WORK ITEM: Go line by line through the data and copy those with the word "sequence".
*** Block opens ***
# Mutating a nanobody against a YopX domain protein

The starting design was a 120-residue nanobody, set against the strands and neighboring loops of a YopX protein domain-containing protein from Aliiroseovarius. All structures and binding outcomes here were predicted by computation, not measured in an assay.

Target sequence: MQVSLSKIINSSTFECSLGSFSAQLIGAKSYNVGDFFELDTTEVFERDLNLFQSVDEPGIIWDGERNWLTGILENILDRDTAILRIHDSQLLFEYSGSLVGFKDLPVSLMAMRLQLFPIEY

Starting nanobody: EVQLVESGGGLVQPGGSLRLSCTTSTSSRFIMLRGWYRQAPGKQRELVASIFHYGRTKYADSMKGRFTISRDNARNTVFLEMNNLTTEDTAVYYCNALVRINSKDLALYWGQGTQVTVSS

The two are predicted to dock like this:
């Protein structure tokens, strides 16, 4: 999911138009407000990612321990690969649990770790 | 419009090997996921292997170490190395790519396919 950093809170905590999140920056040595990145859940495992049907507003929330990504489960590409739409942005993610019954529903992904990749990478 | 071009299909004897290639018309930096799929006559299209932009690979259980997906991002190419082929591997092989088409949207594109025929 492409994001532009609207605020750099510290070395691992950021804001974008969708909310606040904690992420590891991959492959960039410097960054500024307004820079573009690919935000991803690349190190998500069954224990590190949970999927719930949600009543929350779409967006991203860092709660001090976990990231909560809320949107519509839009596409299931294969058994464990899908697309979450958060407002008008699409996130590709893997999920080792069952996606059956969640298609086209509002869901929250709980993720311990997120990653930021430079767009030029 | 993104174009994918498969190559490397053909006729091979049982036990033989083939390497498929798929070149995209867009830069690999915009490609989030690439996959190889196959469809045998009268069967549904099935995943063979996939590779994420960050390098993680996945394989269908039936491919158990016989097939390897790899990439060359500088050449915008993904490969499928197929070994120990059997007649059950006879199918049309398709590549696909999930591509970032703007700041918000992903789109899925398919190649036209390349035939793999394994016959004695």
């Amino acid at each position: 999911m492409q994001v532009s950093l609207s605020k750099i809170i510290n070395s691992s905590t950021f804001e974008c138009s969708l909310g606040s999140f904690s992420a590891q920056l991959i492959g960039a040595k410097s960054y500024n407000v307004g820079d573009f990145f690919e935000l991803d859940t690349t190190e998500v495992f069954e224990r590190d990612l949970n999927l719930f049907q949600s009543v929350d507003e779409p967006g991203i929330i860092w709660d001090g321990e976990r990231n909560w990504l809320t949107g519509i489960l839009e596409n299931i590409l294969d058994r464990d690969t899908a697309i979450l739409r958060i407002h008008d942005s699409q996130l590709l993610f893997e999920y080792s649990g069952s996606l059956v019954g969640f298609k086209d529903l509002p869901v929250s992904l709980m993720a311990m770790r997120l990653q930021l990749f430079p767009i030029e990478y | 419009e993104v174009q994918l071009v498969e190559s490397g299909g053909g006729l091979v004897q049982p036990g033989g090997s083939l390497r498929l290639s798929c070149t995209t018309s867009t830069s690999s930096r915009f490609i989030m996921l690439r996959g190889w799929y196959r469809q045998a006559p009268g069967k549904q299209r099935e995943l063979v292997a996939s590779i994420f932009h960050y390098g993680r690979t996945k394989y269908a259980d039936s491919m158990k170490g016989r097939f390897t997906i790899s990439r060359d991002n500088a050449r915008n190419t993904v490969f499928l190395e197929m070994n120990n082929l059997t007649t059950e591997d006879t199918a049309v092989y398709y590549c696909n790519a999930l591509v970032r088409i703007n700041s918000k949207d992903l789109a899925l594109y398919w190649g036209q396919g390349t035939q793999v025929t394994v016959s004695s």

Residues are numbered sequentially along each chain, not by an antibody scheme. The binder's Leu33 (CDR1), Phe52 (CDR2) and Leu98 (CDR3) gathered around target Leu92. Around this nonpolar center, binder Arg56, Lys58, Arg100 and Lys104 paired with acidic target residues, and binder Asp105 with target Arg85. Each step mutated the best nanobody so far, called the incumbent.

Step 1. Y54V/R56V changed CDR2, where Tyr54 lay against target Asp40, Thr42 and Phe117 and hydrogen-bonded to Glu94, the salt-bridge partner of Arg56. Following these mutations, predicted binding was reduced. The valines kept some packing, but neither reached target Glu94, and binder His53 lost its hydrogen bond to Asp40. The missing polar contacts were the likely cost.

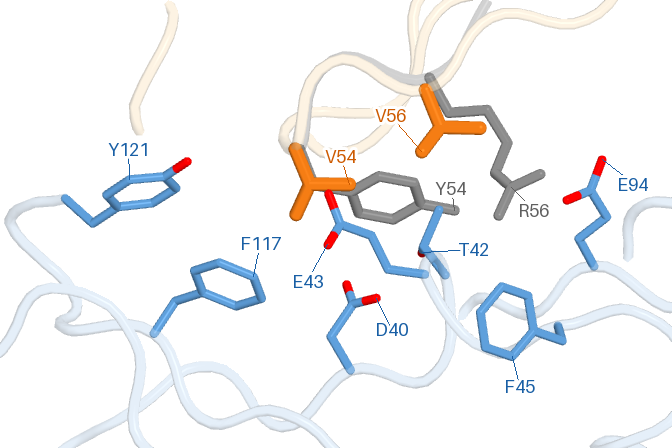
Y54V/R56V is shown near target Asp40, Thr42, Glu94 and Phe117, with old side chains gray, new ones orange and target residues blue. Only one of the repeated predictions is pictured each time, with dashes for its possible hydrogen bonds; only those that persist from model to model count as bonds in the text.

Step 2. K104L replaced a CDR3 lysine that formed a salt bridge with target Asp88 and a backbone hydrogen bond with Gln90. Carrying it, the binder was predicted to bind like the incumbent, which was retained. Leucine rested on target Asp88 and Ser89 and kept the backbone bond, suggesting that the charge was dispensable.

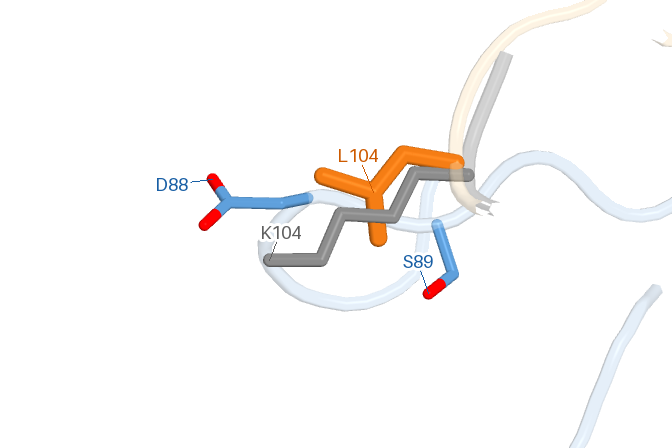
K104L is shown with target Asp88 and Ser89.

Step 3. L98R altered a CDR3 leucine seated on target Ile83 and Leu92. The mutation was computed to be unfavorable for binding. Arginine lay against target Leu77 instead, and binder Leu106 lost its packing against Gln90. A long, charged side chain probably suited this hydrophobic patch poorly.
*** Block closes ***
*** Block opens ***
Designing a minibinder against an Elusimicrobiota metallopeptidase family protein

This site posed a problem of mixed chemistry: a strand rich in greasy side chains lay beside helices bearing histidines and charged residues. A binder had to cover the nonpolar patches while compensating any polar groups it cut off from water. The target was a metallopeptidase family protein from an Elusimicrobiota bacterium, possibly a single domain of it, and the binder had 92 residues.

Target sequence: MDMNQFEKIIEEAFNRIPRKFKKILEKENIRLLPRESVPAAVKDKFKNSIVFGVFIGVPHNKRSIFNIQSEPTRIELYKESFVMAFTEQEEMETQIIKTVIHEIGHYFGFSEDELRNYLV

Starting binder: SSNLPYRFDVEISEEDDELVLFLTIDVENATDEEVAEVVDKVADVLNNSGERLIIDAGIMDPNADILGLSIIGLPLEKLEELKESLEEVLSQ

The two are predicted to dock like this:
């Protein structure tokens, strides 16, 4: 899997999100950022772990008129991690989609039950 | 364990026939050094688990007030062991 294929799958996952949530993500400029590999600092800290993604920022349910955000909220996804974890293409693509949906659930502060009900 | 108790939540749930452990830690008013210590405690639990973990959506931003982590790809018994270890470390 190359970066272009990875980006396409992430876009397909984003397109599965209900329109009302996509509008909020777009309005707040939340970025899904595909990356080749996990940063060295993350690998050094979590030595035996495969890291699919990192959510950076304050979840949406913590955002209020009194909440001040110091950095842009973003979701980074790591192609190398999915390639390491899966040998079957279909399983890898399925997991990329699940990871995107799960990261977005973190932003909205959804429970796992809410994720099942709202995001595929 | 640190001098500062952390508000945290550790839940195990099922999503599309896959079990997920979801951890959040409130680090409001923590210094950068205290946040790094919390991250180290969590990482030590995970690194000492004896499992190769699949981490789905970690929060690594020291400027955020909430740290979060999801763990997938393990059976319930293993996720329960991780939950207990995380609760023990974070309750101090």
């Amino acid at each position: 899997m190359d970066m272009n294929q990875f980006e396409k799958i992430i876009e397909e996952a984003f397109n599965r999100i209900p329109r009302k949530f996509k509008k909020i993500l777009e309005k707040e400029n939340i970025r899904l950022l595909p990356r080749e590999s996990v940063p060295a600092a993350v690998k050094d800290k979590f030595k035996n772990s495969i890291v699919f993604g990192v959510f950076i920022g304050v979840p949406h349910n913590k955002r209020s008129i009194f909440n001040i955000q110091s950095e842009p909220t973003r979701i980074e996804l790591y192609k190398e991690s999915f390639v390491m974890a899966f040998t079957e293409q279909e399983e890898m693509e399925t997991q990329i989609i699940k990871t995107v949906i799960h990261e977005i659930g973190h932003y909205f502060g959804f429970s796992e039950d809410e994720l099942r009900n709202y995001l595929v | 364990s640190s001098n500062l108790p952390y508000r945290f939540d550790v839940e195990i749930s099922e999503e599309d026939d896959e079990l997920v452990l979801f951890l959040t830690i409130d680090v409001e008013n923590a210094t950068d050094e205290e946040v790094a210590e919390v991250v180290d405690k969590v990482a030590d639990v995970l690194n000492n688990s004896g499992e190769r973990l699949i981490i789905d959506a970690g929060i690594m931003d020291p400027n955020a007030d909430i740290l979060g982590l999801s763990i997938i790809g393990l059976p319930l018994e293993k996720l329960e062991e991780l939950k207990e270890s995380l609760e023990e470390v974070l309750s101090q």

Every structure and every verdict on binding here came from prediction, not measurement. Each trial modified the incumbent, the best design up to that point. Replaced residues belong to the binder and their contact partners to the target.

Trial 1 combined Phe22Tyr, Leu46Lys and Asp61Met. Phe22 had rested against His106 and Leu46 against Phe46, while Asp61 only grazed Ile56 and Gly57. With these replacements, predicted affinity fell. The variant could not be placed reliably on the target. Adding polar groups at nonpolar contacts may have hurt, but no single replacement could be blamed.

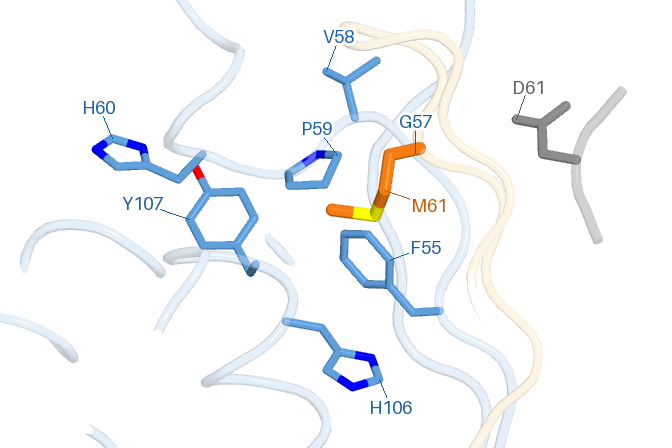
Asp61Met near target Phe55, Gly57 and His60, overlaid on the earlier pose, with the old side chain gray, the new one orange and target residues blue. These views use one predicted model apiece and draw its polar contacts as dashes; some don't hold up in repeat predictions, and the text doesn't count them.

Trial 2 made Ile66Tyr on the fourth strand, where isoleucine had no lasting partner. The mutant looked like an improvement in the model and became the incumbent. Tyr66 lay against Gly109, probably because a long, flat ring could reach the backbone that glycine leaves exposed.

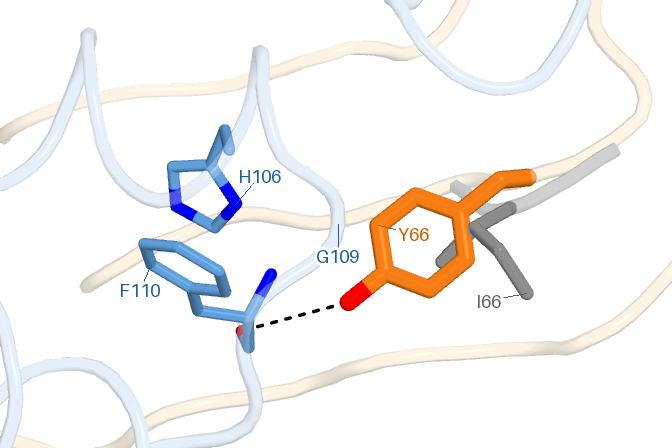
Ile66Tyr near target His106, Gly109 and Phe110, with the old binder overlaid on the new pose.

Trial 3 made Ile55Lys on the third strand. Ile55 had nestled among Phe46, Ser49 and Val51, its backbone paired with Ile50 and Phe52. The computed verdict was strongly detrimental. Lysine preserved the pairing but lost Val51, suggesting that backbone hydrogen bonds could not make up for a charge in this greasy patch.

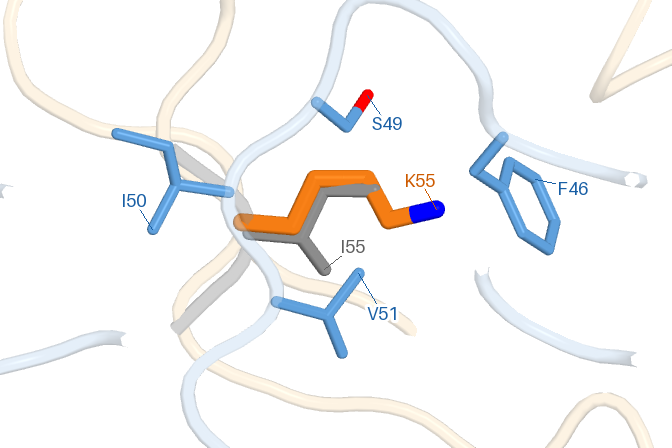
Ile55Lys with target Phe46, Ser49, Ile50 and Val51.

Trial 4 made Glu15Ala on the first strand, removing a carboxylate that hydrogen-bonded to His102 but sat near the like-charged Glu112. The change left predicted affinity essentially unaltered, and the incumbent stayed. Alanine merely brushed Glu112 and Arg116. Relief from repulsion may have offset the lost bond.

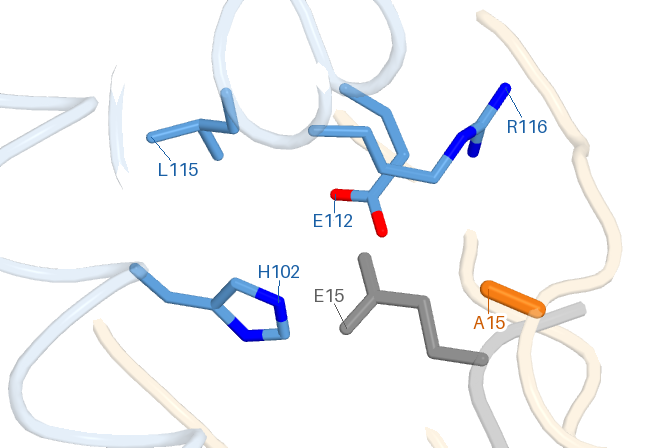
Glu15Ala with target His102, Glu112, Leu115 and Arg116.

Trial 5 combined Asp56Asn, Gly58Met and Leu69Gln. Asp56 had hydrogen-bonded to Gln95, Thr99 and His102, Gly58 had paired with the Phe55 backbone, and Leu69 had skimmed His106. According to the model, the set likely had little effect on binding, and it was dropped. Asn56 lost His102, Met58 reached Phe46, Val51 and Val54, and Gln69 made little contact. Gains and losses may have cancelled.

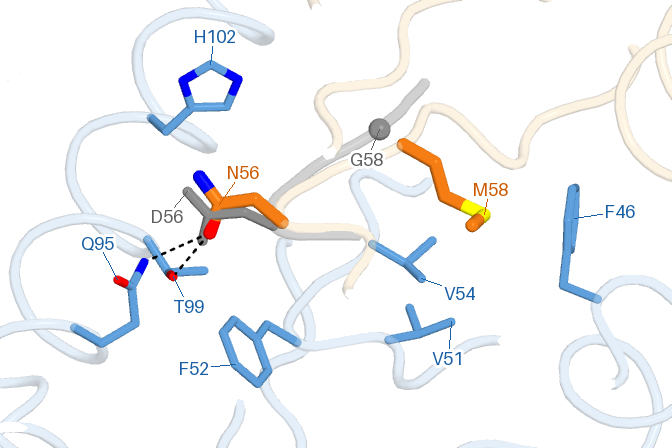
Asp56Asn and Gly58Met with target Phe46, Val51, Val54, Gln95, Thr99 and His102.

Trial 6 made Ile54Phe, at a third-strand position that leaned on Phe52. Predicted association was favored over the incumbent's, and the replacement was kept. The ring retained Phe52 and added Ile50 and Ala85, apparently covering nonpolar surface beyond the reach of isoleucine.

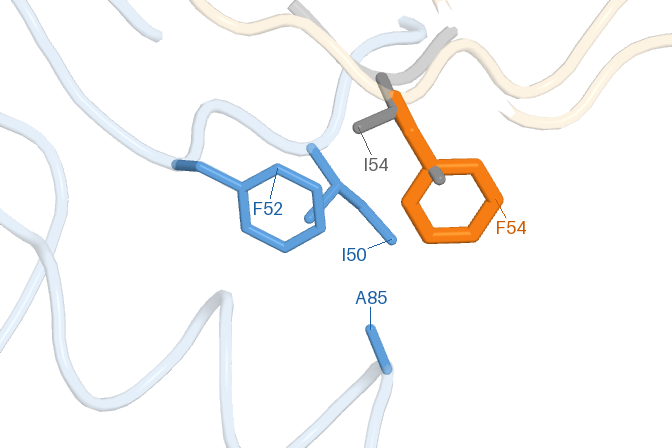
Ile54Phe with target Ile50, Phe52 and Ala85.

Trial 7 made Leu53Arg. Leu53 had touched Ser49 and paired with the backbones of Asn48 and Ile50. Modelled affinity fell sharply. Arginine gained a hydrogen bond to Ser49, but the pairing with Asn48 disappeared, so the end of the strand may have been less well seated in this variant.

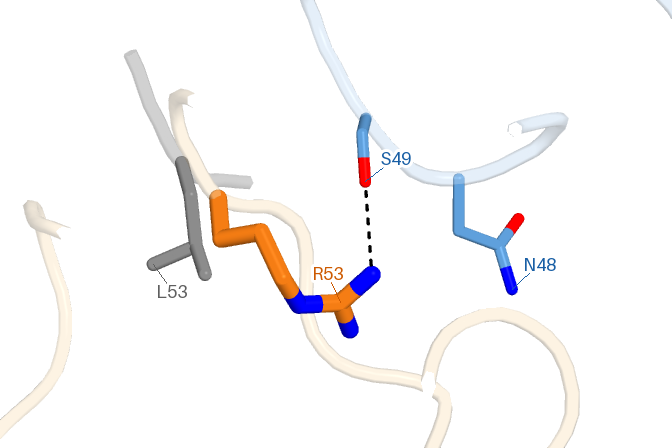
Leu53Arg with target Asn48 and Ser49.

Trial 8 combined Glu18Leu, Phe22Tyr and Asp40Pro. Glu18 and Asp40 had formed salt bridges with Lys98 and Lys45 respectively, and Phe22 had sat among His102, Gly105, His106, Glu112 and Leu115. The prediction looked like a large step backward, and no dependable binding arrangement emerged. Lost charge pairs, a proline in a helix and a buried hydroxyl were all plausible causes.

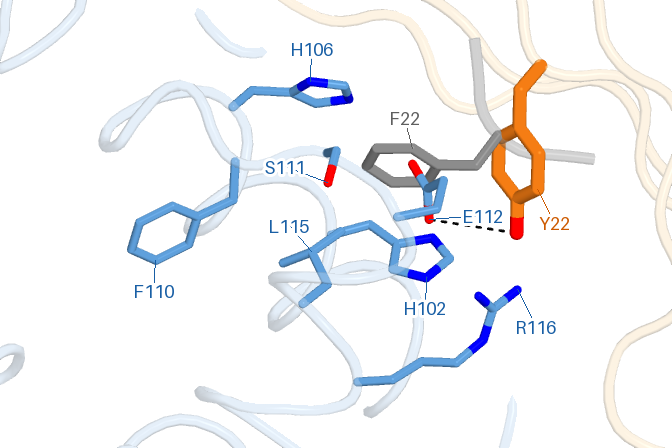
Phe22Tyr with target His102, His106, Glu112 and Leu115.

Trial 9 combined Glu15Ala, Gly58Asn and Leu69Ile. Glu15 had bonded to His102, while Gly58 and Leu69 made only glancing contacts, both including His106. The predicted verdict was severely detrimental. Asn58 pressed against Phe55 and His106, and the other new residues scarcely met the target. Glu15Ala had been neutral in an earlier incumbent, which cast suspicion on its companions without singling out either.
*** Block closes ***
EXERCISE ANSWER:
Target sequence: MQVSLSKIINSSTFECSLGSFSAQLIGAKSYNVGDFFELDTTEVFERDLNLFQSVDEPGIIWDGERNWLTGILENILDRDTAILRIHDSQLLFEYSGSLVGFKDLPVSLMAMRLQLFPIEY
Target sequence: MDMNQFEKIIEEAFNRIPRKFKKILEKENIRLLPRESVPAAVKDKFKNSIVFGVFIGVPHNKRSIFNIQSEPTRIELYKESFVMAFTEQEEMETQIIKTVIHEIGHYFGFSEDELRNYLV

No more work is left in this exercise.